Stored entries

***

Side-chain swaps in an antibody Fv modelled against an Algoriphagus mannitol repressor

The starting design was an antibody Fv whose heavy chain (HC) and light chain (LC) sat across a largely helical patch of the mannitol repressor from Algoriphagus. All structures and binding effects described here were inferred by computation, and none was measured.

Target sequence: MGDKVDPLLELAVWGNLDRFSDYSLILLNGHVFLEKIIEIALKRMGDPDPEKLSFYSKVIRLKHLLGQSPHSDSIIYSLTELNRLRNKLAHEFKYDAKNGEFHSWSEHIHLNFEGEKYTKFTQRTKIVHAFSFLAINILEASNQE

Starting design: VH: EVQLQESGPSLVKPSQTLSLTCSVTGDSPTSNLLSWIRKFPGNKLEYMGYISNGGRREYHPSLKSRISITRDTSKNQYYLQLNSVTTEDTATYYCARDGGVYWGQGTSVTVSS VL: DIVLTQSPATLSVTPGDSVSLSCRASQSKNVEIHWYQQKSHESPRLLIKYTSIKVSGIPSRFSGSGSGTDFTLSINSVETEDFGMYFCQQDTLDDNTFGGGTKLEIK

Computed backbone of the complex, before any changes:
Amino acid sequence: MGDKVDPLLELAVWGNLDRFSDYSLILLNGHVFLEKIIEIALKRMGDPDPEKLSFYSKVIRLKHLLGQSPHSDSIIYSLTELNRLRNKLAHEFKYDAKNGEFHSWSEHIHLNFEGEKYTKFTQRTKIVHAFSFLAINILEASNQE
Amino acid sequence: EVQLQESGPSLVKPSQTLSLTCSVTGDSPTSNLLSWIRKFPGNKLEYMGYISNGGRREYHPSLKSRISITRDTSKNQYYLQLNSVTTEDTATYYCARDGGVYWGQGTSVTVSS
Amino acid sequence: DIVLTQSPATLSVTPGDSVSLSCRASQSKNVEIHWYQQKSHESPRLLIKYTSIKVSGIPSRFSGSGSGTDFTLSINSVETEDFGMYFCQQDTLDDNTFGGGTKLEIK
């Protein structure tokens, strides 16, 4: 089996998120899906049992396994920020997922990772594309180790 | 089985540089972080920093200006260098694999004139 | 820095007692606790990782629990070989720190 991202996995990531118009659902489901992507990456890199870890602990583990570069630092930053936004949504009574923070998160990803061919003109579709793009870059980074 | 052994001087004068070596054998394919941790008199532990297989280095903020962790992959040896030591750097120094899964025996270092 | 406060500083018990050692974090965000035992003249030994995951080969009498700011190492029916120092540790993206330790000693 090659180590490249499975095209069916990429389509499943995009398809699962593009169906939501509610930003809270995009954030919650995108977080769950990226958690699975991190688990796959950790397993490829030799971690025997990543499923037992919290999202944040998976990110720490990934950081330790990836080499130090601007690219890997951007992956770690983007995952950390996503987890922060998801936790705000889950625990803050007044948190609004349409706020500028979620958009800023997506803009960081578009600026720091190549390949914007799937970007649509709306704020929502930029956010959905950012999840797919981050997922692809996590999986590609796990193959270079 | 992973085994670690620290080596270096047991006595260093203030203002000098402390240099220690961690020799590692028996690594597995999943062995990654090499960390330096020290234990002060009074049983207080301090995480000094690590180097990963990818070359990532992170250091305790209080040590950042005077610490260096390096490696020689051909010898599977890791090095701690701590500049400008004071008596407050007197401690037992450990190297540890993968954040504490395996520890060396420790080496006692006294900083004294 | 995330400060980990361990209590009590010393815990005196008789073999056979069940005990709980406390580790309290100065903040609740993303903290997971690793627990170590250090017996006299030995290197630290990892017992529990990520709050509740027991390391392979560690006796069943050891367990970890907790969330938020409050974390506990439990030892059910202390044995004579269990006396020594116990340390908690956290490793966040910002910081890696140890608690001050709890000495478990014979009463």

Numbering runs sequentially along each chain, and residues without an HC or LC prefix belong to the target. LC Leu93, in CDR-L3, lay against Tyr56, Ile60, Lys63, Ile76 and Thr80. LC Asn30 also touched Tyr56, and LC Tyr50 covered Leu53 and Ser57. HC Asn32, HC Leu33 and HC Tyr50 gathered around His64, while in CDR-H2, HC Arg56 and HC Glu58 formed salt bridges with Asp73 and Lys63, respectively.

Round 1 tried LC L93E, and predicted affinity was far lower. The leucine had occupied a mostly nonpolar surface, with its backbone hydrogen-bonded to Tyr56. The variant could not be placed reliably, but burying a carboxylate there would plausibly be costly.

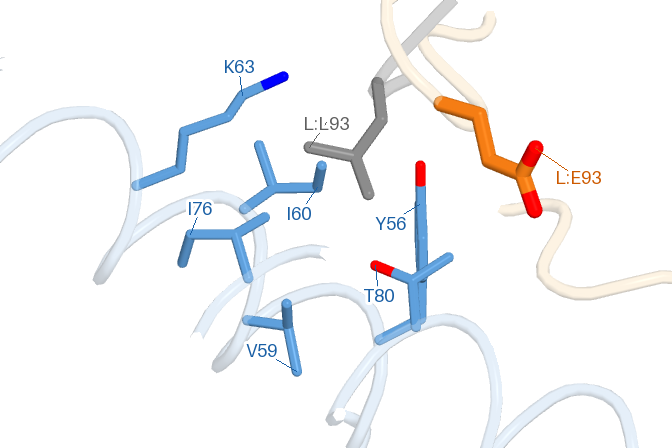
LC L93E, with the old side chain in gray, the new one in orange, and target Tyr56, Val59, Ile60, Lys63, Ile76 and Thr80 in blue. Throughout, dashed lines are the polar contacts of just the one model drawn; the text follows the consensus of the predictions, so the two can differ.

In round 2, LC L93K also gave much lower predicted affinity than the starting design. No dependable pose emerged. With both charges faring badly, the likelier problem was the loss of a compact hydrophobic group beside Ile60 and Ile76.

***

About this exercise — Across the data above, how many lines carry the word "mannitol"? Only the number is needed.

Your response — 2